Except for the pictures, reproduce the records word for word.

-------- Records for the task --------

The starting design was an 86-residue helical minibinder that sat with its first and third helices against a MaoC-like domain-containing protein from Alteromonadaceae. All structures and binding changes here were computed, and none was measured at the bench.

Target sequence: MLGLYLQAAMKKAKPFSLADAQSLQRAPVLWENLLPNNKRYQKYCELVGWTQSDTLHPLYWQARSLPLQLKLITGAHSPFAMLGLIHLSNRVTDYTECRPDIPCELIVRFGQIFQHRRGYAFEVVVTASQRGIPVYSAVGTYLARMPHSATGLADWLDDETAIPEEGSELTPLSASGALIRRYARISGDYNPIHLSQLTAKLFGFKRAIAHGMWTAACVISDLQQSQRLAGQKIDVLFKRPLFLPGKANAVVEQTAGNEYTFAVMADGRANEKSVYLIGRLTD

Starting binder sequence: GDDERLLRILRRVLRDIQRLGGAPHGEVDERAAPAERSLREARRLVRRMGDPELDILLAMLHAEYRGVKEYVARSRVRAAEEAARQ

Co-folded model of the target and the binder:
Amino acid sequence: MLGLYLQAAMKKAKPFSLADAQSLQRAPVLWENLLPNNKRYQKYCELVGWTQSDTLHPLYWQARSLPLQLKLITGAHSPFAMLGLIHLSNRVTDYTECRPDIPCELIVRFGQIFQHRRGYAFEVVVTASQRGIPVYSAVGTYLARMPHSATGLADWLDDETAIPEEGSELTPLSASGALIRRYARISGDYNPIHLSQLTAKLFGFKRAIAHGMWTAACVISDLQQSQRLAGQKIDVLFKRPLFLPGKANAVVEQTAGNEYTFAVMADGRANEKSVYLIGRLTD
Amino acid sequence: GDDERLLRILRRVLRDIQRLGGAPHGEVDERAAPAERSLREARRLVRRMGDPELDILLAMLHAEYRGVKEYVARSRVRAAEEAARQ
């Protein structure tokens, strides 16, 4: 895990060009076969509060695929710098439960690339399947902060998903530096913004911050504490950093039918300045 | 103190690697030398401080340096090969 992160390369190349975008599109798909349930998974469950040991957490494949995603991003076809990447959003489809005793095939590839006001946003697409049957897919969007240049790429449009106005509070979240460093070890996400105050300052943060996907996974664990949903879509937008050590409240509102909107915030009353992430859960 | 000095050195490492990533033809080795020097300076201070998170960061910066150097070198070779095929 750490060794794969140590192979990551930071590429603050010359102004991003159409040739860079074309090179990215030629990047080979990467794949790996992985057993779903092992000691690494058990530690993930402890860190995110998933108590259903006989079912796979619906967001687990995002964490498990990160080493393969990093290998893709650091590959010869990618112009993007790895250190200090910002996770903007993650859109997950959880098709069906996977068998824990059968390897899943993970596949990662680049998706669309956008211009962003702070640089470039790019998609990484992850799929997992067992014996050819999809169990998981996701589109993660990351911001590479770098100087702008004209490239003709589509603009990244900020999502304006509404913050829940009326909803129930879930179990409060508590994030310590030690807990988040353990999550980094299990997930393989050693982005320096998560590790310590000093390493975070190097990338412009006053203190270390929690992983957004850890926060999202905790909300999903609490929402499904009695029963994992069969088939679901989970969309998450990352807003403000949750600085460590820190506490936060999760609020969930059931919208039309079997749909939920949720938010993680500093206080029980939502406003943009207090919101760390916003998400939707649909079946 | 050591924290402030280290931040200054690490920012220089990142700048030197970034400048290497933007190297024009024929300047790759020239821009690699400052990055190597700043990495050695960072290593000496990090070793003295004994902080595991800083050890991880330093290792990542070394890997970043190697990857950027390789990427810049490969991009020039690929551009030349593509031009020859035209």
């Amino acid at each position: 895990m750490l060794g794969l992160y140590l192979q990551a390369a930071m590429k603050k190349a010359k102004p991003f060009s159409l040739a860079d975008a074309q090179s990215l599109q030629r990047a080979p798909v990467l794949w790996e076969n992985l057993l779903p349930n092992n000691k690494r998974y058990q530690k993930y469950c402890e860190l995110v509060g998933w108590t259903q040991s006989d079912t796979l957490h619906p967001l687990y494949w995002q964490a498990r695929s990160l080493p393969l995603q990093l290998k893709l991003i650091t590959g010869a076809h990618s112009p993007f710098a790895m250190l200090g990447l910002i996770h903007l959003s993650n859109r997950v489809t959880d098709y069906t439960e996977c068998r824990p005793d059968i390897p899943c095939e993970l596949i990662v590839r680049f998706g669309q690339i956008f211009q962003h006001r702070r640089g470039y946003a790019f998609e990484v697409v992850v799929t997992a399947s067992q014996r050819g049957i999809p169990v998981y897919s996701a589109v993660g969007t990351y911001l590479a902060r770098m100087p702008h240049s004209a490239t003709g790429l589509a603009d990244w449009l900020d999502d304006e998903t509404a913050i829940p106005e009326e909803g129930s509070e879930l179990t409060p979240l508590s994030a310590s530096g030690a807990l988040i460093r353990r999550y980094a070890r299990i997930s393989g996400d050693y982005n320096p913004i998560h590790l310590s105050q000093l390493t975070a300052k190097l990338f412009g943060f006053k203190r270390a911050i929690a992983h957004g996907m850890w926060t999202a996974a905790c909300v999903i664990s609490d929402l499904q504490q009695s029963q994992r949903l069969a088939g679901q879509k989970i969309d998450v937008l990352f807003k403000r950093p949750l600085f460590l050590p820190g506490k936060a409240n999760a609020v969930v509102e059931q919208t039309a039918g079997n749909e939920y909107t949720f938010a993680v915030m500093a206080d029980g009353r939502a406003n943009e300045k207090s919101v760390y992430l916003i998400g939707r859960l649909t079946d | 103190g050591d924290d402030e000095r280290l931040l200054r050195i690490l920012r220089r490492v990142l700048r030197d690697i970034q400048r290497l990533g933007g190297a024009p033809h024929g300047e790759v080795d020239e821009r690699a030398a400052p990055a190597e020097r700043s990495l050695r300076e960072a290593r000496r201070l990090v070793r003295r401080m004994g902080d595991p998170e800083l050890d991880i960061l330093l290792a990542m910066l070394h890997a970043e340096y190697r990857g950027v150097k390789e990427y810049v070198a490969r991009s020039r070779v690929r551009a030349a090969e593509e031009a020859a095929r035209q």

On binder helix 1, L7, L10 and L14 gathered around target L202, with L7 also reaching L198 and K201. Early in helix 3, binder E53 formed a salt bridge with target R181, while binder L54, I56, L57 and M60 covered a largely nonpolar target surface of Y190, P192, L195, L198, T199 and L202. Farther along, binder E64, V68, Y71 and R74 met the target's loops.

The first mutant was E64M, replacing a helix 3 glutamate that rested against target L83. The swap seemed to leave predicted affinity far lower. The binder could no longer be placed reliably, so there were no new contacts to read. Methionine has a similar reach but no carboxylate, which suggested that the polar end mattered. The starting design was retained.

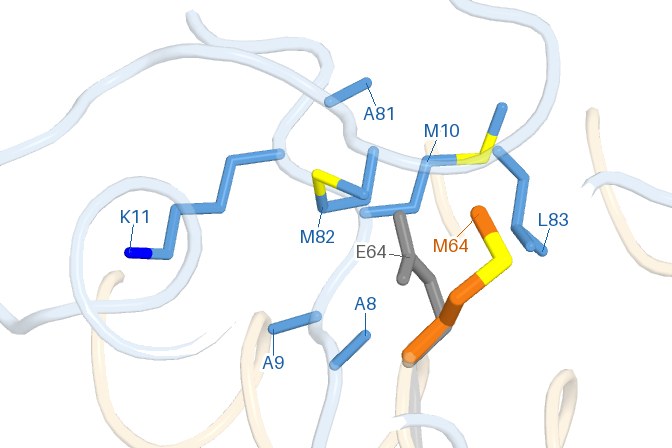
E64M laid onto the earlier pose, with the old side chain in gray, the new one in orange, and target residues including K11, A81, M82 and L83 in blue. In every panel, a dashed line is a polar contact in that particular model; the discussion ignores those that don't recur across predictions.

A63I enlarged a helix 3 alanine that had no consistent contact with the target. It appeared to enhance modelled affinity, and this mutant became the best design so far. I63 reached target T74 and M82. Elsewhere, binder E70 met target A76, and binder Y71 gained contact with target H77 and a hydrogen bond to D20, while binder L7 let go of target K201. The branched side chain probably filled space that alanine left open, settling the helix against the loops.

--------

Result of the task:
The starting design was an 86-residue helical minibinder that sat with its first and third helices against a MaoC-like domain-containing protein from Alteromonadaceae. All structures and binding changes here were computed, and none was measured at the bench.

Target sequence: MLGLYLQAAMKKAKPFSLADAQSLQRAPVLWENLLPNNKRYQKYCELVGWTQSDTLHPLYWQARSLPLQLKLITGAHSPFAMLGLIHLSNRVTDYTECRPDIPCELIVRFGQIFQHRRGYAFEVVVTASQRGIPVYSAVGTYLARMPHSATGLADWLDDETAIPEEGSELTPLSASGALIRRYARISGDYNPIHLSQLTAKLFGFKRAIAHGMWTAACVISDLQQSQRLAGQKIDVLFKRPLFLPGKANAVVEQTAGNEYTFAVMADGRANEKSVYLIGRLTD

Starting binder sequence: GDDERLLRILRRVLRDIQRLGGAPHGEVDERAAPAERSLREARRLVRRMGDPELDILLAMLHAEYRGVKEYVARSRVRAAEEAARQ

Co-folded model of the target and the binder:
Amino acid sequence: MLGLYLQAAMKKAKPFSLADAQSLQRAPVLWENLLPNNKRYQKYCELVGWTQSDTLHPLYWQARSLPLQLKLITGAHSPFAMLGLIHLSNRVTDYTECRPDIPCELIVRFGQIFQHRRGYAFEVVVTASQRGIPVYSAVGTYLARMPHSATGLADWLDDETAIPEEGSELTPLSASGALIRRYARISGDYNPIHLSQLTAKLFGFKRAIAHGMWTAACVISDLQQSQRLAGQKIDVLFKRPLFLPGKANAVVEQTAGNEYTFAVMADGRANEKSVYLIGRLTD
Amino acid sequence: GDDERLLRILRRVLRDIQRLGGAPHGEVDERAAPAERSLREARRLVRRMGDPELDILLAMLHAEYRGVKEYVARSRVRAAEEAARQ
């Protein structure tokens, strides 16, 4: 895990060009076969509060695929710098439960690339399947902060998903530096913004911050504490950093039918300045 | 103190690697030398401080340096090969 992160390369190349975008599109798909349930998974469950040991957490494949995603991003076809990447959003489809005793095939590839006001946003697409049957897919969007240049790429449009106005509070979240460093070890996400105050300052943060996907996974664990949903879509937008050590409240509102909107915030009353992430859960 | 000095050195490492990533033809080795020097300076201070998170960061910066150097070198070779095929 750490060794794969140590192979990551930071590429603050010359102004991003159409040739860079074309090179990215030629990047080979990467794949790996992985057993779903092992000691690494058990530690993930402890860190995110998933108590259903006989079912796979619906967001687990995002964490498990990160080493393969990093290998893709650091590959010869990618112009993007790895250190200090910002996770903007993650859109997950959880098709069906996977068998824990059968390897899943993970596949990662680049998706669309956008211009962003702070640089470039790019998609990484992850799929997992067992014996050819999809169990998981996701589109993660990351911001590479770098100087702008004209490239003709589509603009990244900020999502304006509404913050829940009326909803129930879930179990409060508590994030310590030690807990988040353990999550980094299990997930393989050693982005320096998560590790310590000093390493975070190097990338412009006053203190270390929690992983957004850890926060999202905790909300999903609490929402499904009695029963994992069969088939679901989970969309998450990352807003403000949750600085460590820190506490936060999760609020969930059931919208039309079997749909939920949720938010993680500093206080029980939502406003943009207090919101760390916003998400939707649909079946 | 050591924290402030280290931040200054690490920012220089990142700048030197970034400048290497933007190297024009024929300047790759020239821009690699400052990055190597700043990495050695960072290593000496990090070793003295004994902080595991800083050890991880330093290792990542070394890997970043190697990857950027390789990427810049490969991009020039690929551009030349593509031009020859035209």
């Amino acid at each position: 895990m750490l060794g794969l992160y140590l192979q990551a390369a930071m590429k603050k190349a010359k102004p991003f060009s159409l040739a860079d975008a074309q090179s990215l599109q030629r990047a080979p798909v990467l794949w790996e076969n992985l057993l779903p349930n092992n000691k690494r998974y058990q530690k993930y469950c402890e860190l995110v509060g998933w108590t259903q040991s006989d079912t796979l957490h619906p967001l687990y494949w995002q964490a498990r695929s990160l080493p393969l995603q990093l290998k893709l991003i650091t590959g010869a076809h990618s112009p993007f710098a790895m250190l200090g990447l910002i996770h903007l959003s993650n859109r997950v489809t959880d098709y069906t439960e996977c068998r824990p005793d059968i390897p899943c095939e993970l596949i990662v590839r680049f998706g669309q690339i956008f211009q962003h006001r702070r640089g470039y946003a790019f998609e990484v697409v992850v799929t997992a399947s067992q014996r050819g049957i999809p169990v998981y897919s996701a589109v993660g969007t990351y911001l590479a902060r770098m100087p702008h240049s004209a490239t003709g790429l589509a603009d990244w449009l900020d999502d304006e998903t509404a913050i829940p106005e009326e909803g129930s509070e879930l179990t409060p979240l508590s994030a310590s530096g030690a807990l988040i460093r353990r999550y980094a070890r299990i997930s393989g996400d050693y982005n320096p913004i998560h590790l310590s105050q000093l390493t975070a300052k190097l990338f412009g943060f006053k203190r270390a911050i929690a992983h957004g996907m850890w926060t999202a996974a905790c909300v999903i664990s609490d929402l499904q504490q009695s029963q994992r949903l069969a088939g679901q879509k989970i969309d998450v937008l990352f807003k403000r950093p949750l600085f460590l050590p820190g506490k936060a409240n999760a609020v969930v509102e059931q919208t039309a039918g079997n749909e939920y909107t949720f938010a993680v915030m500093a206080d029980g009353r939502a406003n943009e300045k207090s919101v760390y992430l916003i998400g939707r859960l649909t079946d | 103190g050591d924290d402030e000095r280290l931040l200054r050195i690490l920012r220089r490492v990142l700048r030197d690697i970034q400048r290497l990533g933007g190297a024009p033809h024929g300047e790759v080795d020239e821009r690699a030398a400052p990055a190597e020097r700043s990495l050695r300076e960072a290593r000496r201070l990090v070793r003295r401080m004994g902080d595991p998170e800083l050890d991880i960061l330093l290792a990542m910066l070394h890997a970043e340096y190697r990857g950027v150097k390789e990427y810049v070198a490969r991009s020039r070779v690929r551009a030349a090969e593509e031009a020859a095929r035209q």

On binder helix 1, L7, L10 and L14 gathered around target L202, with L7 also reaching L198 and K201. Early in helix 3, binder E53 formed a salt bridge with target R181, while binder L54, I56, L57 and M60 covered a largely nonpolar target surface of Y190, P192, L195, L198, T199 and L202. Farther along, binder E64, V68, Y71 and R74 met the target's loops.

The first mutant was E64M, replacing a helix 3 glutamate that rested against target L83. The swap seemed to leave predicted affinity far lower. The binder could no longer be placed reliably, so there were no new contacts to read. Methionine has a similar reach but no carboxylate, which suggested that the polar end mattered. The starting design was retained.

E64M laid onto the earlier pose, with the old side chain in gray, the new one in orange, and target residues including K11, A81, M82 and L83 in blue. In every panel, a dashed line is a polar contact in that particular model; the discussion ignores those that don't recur across predictions.

A63I enlarged a helix 3 alanine that had no consistent contact with the target. It appeared to enhance modelled affinity, and this mutant became the best design so far. I63 reached target T74 and M82. Elsewhere, binder E70 met target A76, and binder Y71 gained contact with target H77 and a hydrogen bond to D20, while binder L7 let go of target K201. The branched side chain probably filled space that alanine left open, settling the helix against the loops.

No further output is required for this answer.